#### [EXERCISE DESCRIPTION]
Each line below from the line with "Phe16 to Gln, with" to the line with "## Asp13 to Gly" must be copied exactly, including those two, and no picture may appear in the copy.

Records drawn from a dataset
==========

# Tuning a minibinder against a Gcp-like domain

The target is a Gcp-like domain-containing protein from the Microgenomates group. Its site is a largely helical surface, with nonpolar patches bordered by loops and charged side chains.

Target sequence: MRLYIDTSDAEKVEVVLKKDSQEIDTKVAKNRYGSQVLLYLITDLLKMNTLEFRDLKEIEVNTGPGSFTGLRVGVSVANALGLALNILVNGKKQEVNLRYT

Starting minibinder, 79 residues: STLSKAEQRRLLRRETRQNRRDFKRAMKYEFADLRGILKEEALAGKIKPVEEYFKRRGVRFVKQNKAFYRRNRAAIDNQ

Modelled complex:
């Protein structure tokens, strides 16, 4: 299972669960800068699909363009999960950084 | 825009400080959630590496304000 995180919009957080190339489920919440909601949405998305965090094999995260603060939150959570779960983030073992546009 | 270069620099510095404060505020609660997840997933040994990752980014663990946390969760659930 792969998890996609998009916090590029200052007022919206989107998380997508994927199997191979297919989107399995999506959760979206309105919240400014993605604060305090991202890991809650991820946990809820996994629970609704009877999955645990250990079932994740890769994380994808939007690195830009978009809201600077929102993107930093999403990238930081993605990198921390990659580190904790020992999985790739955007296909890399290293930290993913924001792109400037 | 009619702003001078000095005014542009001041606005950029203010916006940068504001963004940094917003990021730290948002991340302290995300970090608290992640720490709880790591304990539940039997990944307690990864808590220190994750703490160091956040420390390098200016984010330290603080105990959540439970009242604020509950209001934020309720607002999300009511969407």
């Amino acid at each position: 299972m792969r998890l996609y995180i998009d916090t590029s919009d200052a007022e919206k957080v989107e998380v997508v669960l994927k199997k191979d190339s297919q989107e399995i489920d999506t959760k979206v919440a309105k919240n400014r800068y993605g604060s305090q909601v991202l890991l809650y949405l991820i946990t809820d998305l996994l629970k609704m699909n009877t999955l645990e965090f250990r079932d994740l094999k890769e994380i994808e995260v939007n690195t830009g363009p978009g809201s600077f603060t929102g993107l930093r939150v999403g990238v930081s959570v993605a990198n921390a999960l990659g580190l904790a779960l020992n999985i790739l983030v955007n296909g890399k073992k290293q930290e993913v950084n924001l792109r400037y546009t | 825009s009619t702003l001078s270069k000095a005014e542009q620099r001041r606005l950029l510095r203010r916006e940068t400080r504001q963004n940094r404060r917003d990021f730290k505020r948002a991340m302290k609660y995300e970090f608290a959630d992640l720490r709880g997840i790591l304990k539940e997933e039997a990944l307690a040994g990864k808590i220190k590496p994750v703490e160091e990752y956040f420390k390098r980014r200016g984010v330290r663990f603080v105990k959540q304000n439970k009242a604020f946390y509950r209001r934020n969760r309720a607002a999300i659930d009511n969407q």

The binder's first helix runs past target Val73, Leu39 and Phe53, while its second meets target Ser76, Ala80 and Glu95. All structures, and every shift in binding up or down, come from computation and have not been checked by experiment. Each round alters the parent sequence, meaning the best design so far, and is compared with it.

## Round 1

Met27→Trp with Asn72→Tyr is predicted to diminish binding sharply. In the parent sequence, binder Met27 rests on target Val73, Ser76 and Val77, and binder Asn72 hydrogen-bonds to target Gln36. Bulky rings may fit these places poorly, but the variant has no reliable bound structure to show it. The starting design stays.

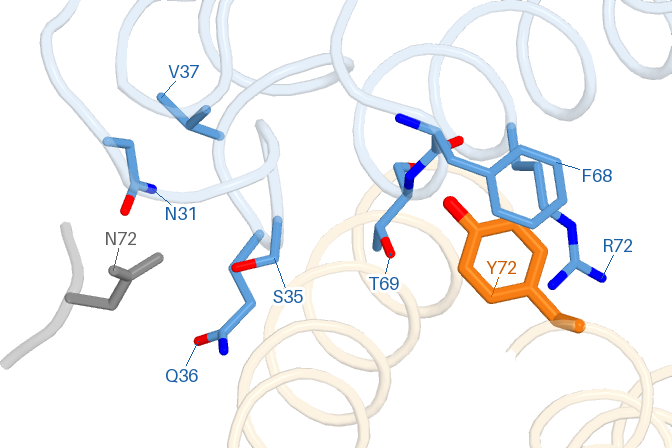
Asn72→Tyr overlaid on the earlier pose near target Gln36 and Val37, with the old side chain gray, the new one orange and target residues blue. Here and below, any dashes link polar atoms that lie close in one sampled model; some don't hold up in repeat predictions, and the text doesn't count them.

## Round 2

==========

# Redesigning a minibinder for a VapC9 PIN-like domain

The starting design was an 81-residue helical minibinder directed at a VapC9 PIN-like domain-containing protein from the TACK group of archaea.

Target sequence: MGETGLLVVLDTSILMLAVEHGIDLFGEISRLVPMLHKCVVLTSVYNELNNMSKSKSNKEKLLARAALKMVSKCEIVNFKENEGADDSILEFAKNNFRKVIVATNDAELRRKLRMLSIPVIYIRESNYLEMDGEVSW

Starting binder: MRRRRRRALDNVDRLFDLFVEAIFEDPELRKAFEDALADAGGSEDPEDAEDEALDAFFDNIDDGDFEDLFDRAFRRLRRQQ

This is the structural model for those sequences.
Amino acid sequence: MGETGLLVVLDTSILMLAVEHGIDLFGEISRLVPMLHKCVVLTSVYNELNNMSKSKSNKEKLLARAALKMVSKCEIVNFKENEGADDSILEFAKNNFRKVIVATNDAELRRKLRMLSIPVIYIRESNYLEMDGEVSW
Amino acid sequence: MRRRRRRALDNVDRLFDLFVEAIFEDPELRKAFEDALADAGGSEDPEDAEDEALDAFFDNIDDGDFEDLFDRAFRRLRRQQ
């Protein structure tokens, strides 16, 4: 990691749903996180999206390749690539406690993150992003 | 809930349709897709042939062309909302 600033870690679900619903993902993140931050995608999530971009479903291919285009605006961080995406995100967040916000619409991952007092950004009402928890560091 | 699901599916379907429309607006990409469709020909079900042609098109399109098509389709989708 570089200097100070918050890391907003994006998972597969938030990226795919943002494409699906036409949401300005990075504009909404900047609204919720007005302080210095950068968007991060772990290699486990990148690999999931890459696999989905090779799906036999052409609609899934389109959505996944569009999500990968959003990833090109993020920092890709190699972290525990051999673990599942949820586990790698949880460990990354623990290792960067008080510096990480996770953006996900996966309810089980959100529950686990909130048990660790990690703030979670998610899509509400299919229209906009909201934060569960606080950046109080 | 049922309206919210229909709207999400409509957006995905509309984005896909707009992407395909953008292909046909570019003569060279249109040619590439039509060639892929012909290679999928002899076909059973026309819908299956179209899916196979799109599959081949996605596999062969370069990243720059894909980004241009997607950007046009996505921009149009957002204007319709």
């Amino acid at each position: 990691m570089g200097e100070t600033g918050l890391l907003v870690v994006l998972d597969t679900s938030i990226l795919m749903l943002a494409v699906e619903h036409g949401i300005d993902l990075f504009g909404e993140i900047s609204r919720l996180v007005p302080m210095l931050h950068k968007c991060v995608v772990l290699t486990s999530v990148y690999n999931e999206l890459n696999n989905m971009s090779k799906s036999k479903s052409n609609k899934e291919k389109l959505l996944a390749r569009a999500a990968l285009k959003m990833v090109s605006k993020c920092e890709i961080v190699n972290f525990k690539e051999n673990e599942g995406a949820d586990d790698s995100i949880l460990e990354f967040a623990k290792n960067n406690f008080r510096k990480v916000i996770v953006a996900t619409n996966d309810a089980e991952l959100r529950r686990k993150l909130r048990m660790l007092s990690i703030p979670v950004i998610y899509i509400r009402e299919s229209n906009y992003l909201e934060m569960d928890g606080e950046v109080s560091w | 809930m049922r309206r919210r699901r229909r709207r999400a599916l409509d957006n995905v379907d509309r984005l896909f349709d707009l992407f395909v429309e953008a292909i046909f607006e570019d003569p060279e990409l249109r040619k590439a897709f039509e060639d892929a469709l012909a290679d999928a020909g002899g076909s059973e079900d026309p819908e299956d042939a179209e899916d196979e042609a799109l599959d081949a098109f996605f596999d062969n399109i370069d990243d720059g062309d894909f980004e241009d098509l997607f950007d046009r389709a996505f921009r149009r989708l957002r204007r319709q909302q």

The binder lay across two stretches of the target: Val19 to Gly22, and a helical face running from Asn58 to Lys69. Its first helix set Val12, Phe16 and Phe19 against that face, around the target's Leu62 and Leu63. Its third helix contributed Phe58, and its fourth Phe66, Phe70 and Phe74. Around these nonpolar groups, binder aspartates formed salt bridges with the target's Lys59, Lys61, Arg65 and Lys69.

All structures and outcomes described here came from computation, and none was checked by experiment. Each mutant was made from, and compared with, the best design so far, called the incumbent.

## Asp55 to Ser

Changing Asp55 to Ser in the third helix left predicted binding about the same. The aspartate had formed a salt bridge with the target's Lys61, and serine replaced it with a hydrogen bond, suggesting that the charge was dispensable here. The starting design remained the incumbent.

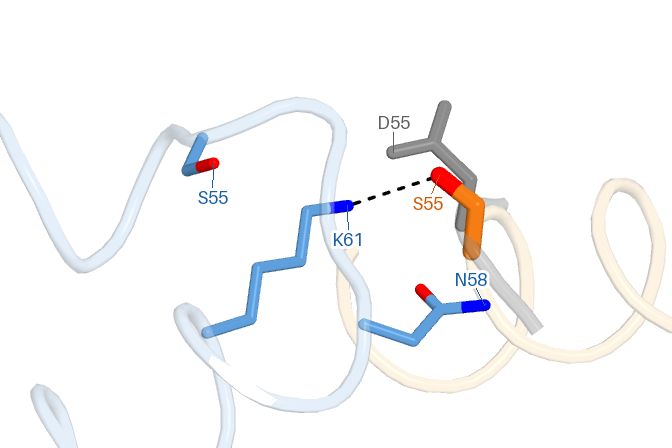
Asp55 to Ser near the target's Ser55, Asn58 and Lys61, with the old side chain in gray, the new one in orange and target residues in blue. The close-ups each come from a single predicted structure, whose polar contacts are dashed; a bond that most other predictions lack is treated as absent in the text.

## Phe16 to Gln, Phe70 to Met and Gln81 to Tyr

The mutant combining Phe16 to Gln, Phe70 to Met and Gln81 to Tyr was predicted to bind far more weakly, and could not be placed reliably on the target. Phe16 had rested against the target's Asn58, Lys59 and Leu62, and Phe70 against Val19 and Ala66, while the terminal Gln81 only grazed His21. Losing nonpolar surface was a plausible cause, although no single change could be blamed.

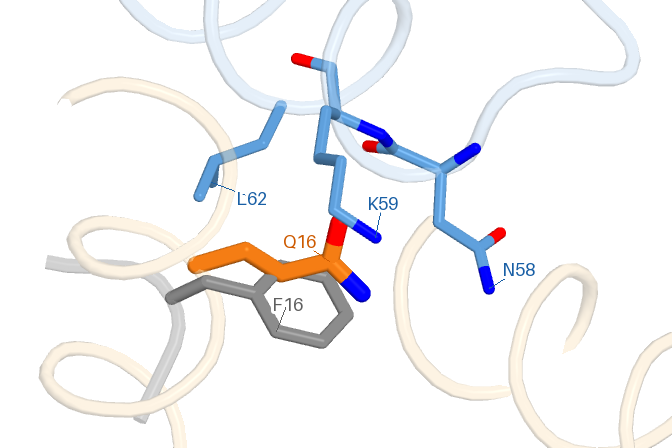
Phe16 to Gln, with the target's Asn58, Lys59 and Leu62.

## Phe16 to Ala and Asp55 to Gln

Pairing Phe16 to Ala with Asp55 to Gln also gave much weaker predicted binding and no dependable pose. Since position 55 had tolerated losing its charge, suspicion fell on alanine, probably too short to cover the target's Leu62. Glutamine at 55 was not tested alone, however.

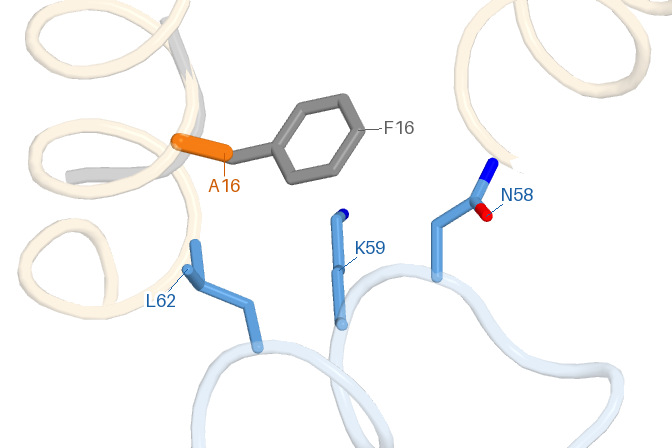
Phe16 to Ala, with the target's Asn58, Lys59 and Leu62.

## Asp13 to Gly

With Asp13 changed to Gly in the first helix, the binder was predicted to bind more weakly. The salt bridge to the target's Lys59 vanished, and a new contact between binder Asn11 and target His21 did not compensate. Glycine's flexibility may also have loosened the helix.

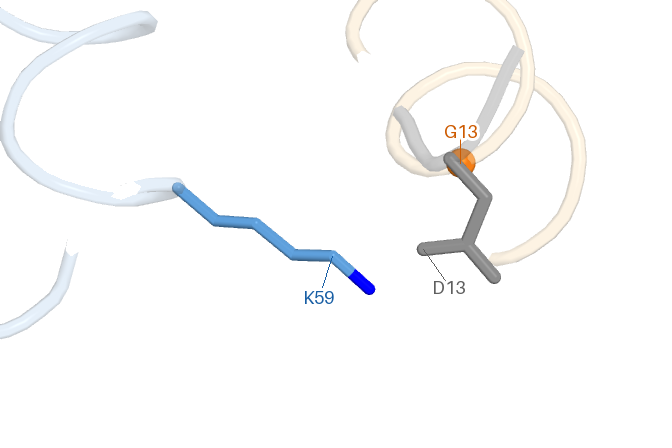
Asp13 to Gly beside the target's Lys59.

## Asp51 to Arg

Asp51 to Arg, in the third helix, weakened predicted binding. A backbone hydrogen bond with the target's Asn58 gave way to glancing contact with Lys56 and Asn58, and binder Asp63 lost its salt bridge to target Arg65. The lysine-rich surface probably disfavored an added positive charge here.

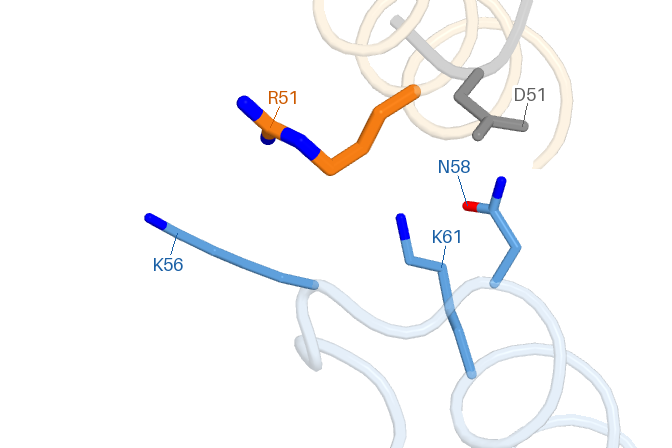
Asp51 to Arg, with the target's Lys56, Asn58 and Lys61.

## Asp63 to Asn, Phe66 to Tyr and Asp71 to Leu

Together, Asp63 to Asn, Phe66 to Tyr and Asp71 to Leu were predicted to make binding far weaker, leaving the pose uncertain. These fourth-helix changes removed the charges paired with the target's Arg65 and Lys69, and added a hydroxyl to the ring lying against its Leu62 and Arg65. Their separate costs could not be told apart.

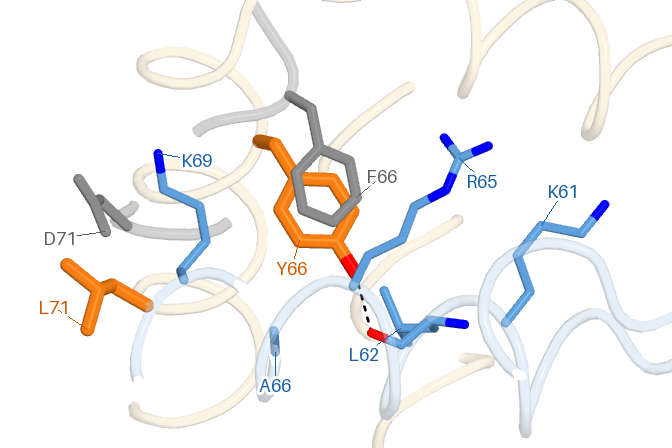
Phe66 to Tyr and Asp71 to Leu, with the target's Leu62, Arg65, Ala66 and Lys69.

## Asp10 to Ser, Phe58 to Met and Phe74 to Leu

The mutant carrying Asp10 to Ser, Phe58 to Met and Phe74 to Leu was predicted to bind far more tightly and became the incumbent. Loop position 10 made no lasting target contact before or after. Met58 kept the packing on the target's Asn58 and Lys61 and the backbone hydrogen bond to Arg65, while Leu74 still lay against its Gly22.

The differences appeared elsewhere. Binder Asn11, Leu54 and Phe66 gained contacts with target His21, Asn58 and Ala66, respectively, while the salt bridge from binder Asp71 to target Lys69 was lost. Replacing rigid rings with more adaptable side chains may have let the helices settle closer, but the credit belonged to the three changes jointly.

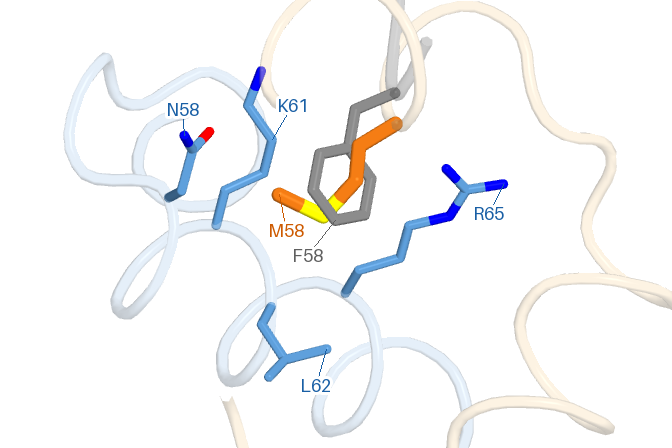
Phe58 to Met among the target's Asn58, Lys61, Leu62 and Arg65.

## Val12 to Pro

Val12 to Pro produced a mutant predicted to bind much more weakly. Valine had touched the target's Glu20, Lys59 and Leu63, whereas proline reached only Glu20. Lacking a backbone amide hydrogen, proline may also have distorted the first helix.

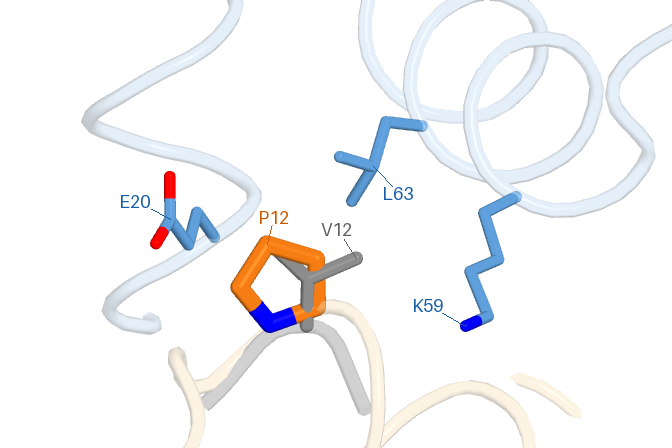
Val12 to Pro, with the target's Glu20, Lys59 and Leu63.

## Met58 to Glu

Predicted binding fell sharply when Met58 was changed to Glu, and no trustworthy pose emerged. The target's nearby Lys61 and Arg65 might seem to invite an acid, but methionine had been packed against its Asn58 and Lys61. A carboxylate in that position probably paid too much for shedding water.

==========

#### [EXERCISE RESPONSE]
Phe16 to Gln, with the target's Asn58, Lys59 and Leu62.

## Phe16 to Ala and Asp55 to Gln

Pairing Phe16 to Ala with Asp55 to Gln also gave much weaker predicted binding and no dependable pose. Since position 55 had tolerated losing its charge, suspicion fell on alanine, probably too short to cover the target's Leu62. Glutamine at 55 was not tested alone, however.

Phe16 to Ala, with the target's Asn58, Lys59 and Leu62.

## Asp13 to Gly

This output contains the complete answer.